Delving Deeper Into Model Capabilities

Further investigations into factors such as model architecture (encoder-decoder vs. decoder-only), query-aware contextualization, and instruction fine-tuning reveal nuanced insights. Encoder-decoder models, for instance, demonstrate a relative robustness to the position of the relevant information but only within sequence lengths encountered during their training regime. This robustness dissipates with longer sequences, reinstating the observed U-shaped performance curve.

Query-aware contextualization showed promise, particularly in key-value retrieval tasks, indicating that how information is presented to the model (such as encapsulating the query within the context) can drastically enhance performance. Interestingly, instruction fine-tuning exhibited a minimal influence on mitigating the observed biases, suggesting that the root causes might be more deeply ingrained within the models' architecture or training methodology.

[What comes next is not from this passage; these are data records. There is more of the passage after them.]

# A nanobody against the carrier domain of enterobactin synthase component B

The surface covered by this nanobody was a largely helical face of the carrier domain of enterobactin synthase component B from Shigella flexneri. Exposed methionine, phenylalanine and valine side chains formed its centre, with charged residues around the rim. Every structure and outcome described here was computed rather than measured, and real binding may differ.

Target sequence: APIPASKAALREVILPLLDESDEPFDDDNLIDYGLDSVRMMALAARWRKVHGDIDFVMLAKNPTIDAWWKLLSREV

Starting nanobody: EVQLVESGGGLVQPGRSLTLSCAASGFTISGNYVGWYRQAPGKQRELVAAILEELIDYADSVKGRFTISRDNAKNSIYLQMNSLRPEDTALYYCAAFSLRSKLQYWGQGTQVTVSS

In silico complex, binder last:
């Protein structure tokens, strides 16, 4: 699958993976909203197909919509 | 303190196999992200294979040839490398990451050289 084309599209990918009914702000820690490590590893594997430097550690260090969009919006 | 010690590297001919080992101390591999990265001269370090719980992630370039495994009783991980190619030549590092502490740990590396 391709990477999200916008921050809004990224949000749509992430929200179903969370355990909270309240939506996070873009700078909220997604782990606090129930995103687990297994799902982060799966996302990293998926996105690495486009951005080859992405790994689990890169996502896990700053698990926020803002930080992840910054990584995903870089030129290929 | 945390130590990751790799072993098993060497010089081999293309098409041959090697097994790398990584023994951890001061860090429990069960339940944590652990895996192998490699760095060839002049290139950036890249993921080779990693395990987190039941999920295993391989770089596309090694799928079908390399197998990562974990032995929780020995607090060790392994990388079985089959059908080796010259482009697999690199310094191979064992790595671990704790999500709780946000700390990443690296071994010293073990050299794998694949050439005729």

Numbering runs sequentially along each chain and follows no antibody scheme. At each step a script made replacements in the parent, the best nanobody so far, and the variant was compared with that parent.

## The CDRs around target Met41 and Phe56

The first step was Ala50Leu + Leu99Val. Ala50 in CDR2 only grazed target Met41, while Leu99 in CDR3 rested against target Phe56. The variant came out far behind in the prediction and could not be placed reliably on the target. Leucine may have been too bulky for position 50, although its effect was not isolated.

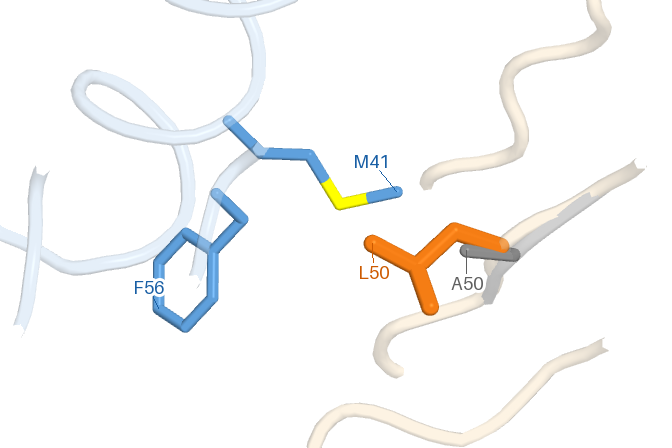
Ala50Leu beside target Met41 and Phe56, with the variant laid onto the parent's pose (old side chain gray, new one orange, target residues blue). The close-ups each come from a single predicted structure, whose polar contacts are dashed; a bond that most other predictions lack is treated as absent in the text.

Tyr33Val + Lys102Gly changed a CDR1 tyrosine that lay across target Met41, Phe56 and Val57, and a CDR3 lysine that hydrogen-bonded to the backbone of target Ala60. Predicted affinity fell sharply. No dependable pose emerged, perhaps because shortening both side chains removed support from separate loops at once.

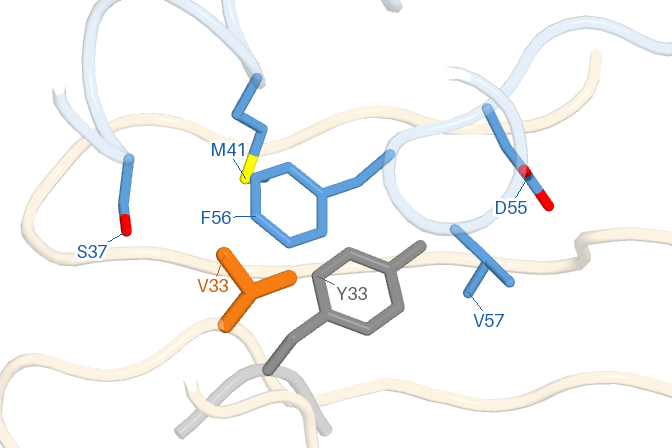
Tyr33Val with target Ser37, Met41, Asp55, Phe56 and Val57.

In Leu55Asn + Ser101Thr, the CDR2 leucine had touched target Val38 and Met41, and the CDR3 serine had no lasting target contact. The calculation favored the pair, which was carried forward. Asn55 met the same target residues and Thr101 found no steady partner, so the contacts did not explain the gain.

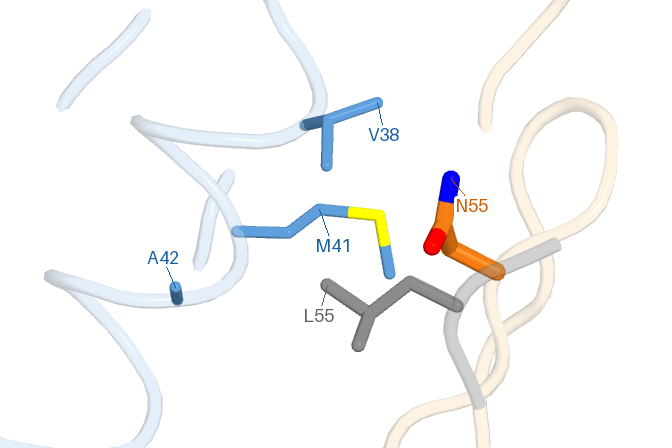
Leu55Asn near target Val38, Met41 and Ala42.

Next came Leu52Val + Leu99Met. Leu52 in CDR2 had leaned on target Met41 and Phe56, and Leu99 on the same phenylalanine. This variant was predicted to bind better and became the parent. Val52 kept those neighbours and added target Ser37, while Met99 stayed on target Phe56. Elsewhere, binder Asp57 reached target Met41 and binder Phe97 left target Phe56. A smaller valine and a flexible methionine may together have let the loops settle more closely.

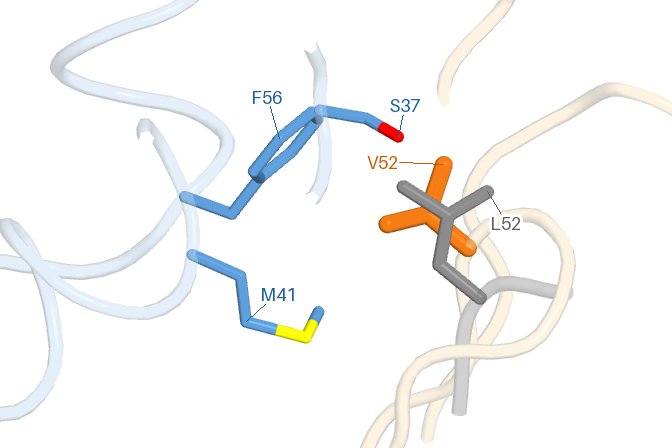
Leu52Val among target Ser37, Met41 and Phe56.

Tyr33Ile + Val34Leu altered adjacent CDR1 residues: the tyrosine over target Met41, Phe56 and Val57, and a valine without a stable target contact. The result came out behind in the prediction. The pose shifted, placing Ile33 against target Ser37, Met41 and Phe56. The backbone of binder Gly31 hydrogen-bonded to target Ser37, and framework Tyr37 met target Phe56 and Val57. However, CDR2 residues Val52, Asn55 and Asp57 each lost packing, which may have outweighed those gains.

Practical Implications and Future Directions

The empirical findings of this study bear significant implications for the application of LMs in real-world scenarios. For instance, in open-domain question answering, the study reveals a perplexing observation: the performance of LLM-based readers saturates far before the recall capacity of the retriever models. This indicates a fundamental inefficiency in how these models utilize additional context, challenging the assumption that more context invariably equates to better performance.

Concluding Thoughts

The study conducted by Liu et al. provides critical insights into the utilization of long contexts by LLMs, highlighting substantial biases and inefficiencies. These findings not only underscore the limitations of current models in processing uniformly across lengthy inputs but also chart a path for future research aimed at addressing these challenges. As we move forward, understanding and improving how LMs leverage their input context will be paramount in unlocking their full potential across a myriad of applications.